By December, Sarah said, the money began running low at the law office. Elisa had given her a paycheck that bounced, and asked her to get a loan to pay for the new BMW.
“Where’s Larry at this whole time?” Buchwalter asked.
“I don’t know,” Sarah said.
“You know, the hardest part I have with this, Sarah,” Timberlake said, “is, there is so much going on in that office that probably wasn’t on the up-and-up … You had to know. We’ve gotten information that not only Elisa, but you yourself were practicing signing Larry’s name to things.”
“Who said that?” Sarah demanded.
“Okay, you know what?” Buchwalter asked. “I think it’s a real good time to let you know something. You realize that I do not work for Sacramento County. Okay? I work for San Joaquin County Sheriff’s Department.”
“Right,” Sarah said.
“Larry’s dead.”
“Oh, my God.”
“This isn’t a joke anymore. All right? We’ve known since this whole thing started that you’re very close to Elisa, okay? She’s flying you all over the place. She’s flying you back and forth from overseas. She sells the truck when you’re in the middle of this. She’s paying you three grand a month. You guys are renting cars you aren’t even using, and shelling out all this money. Where’s Elisa at?”
“I don’t …”
“Don’t even start. Okay? Let’s get something understood. This is not a missing persons investigation any longer. This is a homicide.”
“Oh my God.”
“Okay? You’re in this right up to your eyeballs. Understand that? It’s not a game anymore. You’re young and it sounds like you got drug [sic] into something and went along for the ride. You’re living good. You’re flying all over the place. You’re running with a rich crowd. You’re driving expensive cars. Elisa’s dirty, okay? And you’re in this up to your eyeballs. I do not believe that you have no idea where Elisa is at. Not as tight as the two of you were and all of a sudden, poof …”
Sarah said it was hard to remember things.
“Don’t even go there,” Buchwalter said. “You’re not eighty years old with Alzheimer’s. Your memory’s not that bad. See, there’s a problem here. When people tell lies, it’s very difficult to remember what lies you told, and tell the same thing all over again.”
There were inconsistencies between Sarah’s first, second and now third statements, Buchwalter said.
“Sarah, think about what you’re doing,” he continued.

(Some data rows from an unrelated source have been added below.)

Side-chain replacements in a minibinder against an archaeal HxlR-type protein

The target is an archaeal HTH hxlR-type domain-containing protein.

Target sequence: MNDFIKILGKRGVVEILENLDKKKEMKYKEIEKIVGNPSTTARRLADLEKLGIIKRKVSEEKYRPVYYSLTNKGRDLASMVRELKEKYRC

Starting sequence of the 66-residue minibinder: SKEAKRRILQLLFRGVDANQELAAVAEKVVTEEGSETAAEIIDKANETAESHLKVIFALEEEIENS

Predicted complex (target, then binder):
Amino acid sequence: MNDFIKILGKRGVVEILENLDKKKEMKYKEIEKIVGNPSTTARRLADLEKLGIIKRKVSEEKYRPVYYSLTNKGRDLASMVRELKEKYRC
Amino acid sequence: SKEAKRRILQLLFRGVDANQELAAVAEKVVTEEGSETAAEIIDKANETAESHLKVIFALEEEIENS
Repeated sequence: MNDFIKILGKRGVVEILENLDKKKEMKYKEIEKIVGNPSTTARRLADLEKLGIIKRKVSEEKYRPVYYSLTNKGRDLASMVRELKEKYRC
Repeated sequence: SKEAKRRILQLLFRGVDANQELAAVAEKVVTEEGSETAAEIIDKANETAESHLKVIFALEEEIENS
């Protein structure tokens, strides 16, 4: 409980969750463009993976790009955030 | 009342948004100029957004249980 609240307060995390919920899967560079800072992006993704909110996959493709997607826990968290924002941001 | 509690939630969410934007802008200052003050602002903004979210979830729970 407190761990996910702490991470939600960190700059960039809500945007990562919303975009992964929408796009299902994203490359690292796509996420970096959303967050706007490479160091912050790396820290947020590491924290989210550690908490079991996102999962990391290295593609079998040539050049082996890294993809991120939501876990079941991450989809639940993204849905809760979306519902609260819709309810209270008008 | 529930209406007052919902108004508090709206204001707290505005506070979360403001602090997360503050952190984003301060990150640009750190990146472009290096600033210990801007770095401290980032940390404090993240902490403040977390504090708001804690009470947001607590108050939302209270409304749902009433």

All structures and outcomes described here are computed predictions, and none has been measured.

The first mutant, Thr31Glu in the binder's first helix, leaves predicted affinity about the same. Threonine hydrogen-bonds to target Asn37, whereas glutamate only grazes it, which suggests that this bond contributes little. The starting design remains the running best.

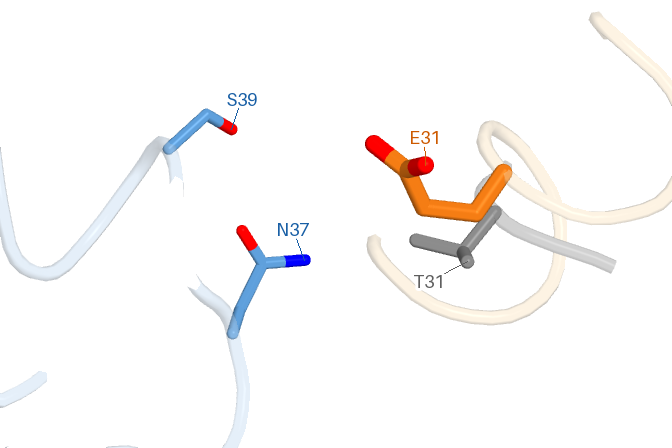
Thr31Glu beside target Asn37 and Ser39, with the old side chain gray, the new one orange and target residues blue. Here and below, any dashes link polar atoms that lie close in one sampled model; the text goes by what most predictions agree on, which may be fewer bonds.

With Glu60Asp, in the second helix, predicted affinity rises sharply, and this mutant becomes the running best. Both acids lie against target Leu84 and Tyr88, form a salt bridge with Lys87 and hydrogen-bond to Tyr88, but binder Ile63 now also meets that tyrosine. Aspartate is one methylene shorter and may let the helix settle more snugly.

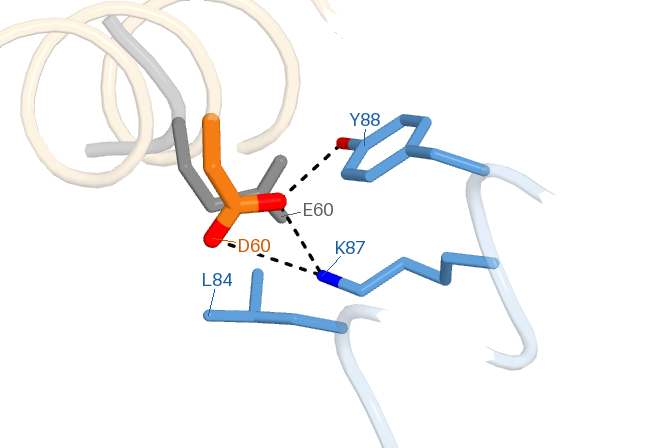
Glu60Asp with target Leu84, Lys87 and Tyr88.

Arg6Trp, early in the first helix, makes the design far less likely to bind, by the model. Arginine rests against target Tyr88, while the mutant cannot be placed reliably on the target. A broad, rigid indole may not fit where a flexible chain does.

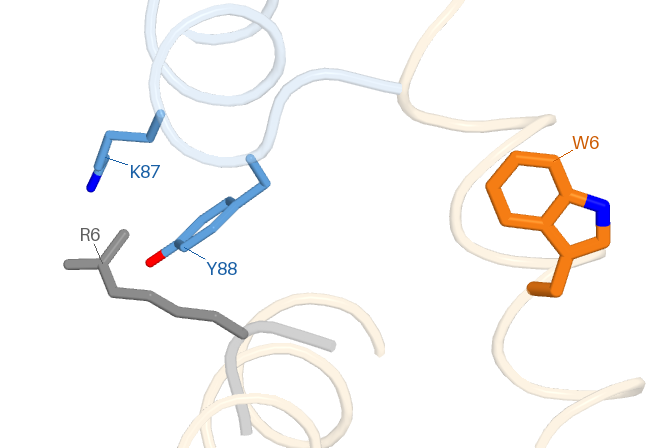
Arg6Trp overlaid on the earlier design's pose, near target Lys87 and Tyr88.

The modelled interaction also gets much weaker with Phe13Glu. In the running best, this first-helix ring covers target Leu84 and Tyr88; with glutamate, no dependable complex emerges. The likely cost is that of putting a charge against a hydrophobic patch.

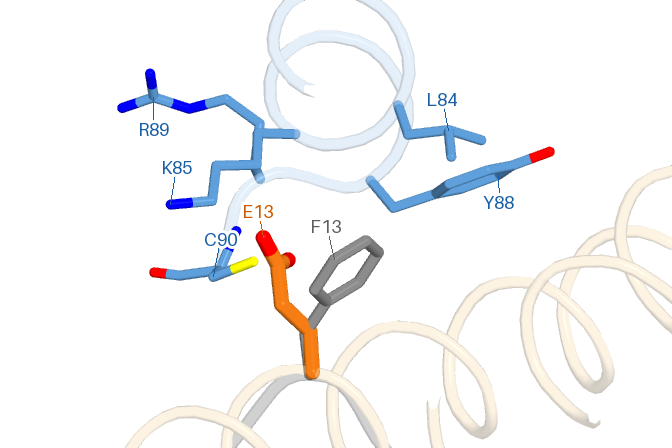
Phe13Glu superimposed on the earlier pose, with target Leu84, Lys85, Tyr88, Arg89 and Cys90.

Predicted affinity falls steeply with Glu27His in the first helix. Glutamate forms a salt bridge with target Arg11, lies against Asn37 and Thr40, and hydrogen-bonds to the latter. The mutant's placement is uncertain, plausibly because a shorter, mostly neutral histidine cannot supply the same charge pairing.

“I’m telling you I have not heard from her. I swear to God. I’ve not heard from her. You know how much I would like to get that car back and get that thing away because I can’t pay … I mean I would love to find Elisa. I—”
“Get what car back?”
“The Jaguar.”
“The Jaguar’s the least of your problems,” Buchwalter said. “Did you hear what I told you? I’m here because Laurence McNabney was found in a hole. He’s dead. All right?”

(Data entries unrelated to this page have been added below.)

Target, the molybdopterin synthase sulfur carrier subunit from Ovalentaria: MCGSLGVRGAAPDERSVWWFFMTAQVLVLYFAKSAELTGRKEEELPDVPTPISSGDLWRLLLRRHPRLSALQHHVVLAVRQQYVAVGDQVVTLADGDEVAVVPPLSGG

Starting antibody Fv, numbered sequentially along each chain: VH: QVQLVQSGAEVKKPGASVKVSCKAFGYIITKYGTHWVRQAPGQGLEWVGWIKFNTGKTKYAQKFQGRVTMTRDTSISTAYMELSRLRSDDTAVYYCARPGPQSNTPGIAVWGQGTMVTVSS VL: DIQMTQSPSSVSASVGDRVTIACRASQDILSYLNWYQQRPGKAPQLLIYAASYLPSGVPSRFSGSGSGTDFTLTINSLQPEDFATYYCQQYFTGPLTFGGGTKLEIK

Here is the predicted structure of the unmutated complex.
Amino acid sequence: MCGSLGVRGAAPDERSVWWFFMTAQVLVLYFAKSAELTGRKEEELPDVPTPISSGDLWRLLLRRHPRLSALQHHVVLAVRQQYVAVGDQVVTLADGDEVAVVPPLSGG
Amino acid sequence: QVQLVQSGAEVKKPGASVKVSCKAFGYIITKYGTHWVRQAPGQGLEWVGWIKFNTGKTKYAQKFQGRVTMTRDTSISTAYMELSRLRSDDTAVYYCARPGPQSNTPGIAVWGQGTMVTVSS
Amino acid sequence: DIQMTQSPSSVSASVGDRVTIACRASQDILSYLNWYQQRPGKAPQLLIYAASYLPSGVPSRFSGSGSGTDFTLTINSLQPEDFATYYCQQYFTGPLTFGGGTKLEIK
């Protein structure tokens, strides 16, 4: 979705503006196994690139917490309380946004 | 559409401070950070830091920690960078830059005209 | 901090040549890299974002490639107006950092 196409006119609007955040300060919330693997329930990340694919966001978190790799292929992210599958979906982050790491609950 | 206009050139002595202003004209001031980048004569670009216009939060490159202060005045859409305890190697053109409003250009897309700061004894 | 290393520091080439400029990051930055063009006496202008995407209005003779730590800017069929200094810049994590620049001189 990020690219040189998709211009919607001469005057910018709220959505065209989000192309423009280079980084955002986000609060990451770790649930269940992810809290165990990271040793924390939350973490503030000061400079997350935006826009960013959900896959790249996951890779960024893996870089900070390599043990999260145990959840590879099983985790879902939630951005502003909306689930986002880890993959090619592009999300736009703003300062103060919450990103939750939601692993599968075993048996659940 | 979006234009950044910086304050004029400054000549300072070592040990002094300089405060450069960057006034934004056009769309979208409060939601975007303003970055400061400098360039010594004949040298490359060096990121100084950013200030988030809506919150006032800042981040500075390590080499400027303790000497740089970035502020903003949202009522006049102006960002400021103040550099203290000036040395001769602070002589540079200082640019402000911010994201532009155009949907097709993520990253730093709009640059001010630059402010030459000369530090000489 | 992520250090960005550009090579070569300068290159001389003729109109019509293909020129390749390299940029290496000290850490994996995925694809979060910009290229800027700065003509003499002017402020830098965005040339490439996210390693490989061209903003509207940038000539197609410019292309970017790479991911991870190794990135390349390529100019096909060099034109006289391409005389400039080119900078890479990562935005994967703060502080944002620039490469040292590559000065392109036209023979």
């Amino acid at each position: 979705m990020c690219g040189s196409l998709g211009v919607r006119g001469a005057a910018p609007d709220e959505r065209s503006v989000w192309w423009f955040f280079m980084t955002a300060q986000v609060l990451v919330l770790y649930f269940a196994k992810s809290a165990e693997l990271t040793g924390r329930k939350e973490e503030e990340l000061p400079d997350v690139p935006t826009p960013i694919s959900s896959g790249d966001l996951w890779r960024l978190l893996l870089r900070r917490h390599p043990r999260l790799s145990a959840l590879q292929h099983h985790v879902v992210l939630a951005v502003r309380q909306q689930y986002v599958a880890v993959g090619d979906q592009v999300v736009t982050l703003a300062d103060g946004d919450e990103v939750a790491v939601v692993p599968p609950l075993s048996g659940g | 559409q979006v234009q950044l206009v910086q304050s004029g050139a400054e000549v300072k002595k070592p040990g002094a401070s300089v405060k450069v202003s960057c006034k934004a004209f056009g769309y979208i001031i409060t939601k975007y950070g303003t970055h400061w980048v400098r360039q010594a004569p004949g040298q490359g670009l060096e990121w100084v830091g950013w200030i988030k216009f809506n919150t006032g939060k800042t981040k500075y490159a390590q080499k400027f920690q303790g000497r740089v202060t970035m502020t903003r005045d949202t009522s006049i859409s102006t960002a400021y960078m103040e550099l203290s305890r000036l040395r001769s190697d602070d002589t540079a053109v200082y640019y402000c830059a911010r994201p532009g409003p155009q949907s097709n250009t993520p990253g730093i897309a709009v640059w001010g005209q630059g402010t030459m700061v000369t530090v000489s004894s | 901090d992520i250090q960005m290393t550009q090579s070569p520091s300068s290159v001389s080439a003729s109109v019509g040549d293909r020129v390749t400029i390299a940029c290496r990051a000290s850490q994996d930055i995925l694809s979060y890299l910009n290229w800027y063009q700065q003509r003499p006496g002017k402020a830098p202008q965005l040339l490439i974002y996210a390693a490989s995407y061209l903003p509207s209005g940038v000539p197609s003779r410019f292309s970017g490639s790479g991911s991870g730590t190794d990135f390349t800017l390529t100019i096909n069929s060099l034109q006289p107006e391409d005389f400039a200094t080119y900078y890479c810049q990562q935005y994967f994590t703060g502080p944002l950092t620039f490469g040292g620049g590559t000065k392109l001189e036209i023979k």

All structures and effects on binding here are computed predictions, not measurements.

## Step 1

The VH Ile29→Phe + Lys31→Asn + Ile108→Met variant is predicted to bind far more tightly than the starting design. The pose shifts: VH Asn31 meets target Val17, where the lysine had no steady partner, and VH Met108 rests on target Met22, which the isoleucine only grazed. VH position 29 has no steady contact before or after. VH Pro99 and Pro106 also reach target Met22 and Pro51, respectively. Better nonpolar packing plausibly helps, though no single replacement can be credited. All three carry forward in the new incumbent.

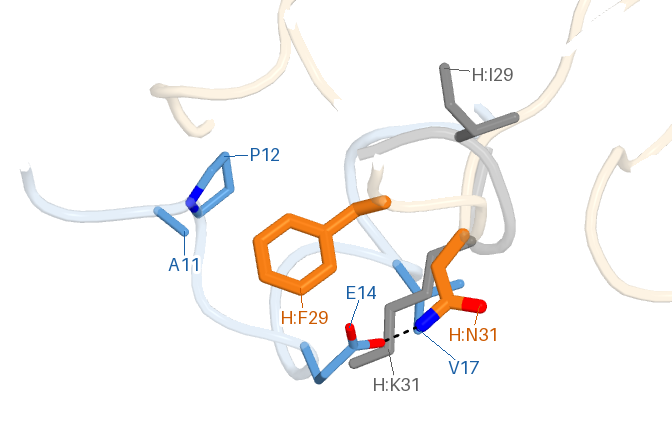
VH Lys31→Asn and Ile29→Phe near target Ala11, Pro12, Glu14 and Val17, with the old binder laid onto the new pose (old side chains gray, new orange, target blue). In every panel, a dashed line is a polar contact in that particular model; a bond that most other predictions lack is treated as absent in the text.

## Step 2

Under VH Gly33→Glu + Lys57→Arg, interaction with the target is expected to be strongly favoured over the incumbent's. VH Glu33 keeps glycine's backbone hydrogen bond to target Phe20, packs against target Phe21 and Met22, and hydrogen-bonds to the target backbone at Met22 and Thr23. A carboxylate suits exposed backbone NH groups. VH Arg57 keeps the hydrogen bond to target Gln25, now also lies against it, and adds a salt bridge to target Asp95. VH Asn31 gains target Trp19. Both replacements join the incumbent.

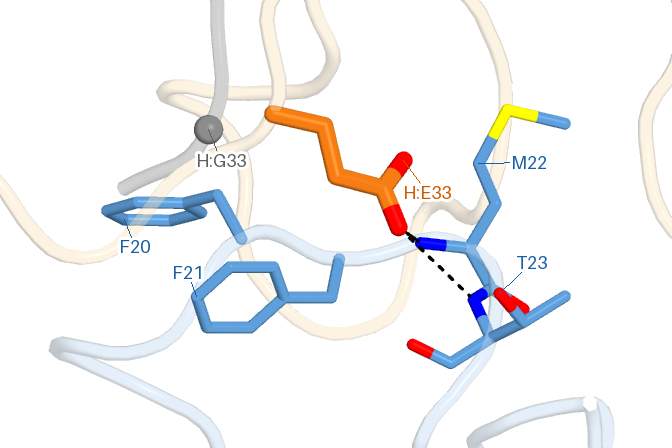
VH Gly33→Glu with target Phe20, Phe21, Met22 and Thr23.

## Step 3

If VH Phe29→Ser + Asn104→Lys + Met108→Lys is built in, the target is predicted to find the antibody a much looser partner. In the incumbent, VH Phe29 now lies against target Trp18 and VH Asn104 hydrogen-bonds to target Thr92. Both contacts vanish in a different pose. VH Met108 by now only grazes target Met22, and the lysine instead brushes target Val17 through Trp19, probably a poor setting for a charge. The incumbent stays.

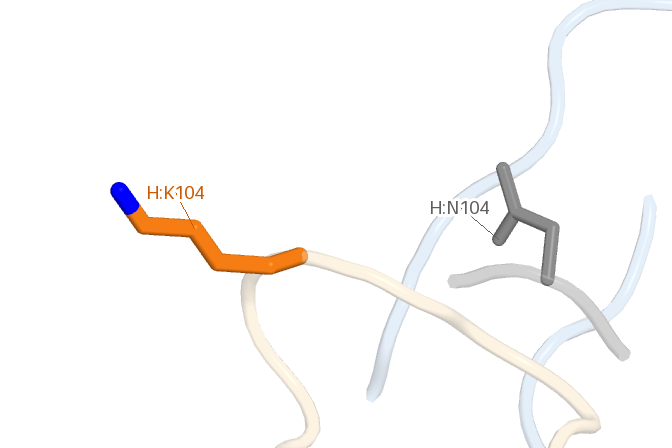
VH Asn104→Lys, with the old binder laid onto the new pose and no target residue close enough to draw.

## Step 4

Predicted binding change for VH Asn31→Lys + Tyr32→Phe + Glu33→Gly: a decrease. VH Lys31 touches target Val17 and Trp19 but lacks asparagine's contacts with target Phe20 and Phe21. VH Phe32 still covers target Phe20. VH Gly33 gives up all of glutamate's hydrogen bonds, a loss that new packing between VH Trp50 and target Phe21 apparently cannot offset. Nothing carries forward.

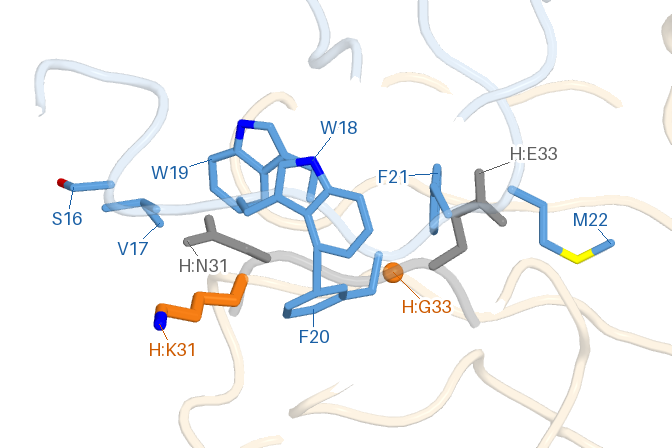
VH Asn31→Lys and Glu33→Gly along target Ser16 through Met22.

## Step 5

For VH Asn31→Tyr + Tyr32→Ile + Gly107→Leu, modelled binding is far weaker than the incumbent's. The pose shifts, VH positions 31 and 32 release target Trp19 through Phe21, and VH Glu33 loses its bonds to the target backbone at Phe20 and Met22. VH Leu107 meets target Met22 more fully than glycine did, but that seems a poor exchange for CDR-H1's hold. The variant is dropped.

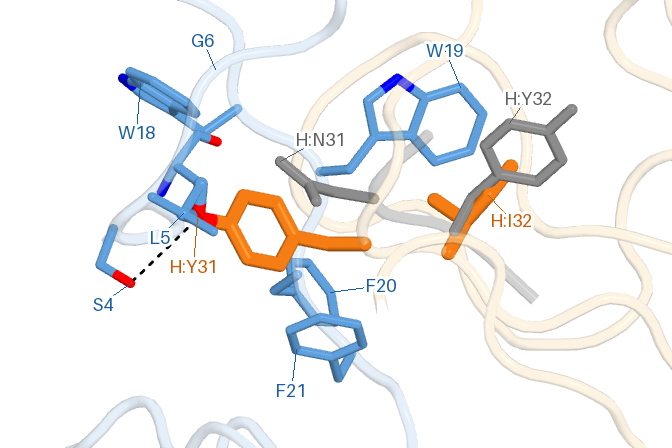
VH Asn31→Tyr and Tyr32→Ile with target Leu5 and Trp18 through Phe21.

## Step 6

Sarah insisted that she had no idea where Elisa was. Not even Greg knew where she was, Sarah said, and Greg was her best friend.
“Best friend? Come on, Sarah, let’s be honest. It’s time to be honest here.”
“He was her horse trainer and it was kind of like a father–daughter thing,” Sarah said.
“Sarah, Elisa’s not the daughter type,” Buchwalter said.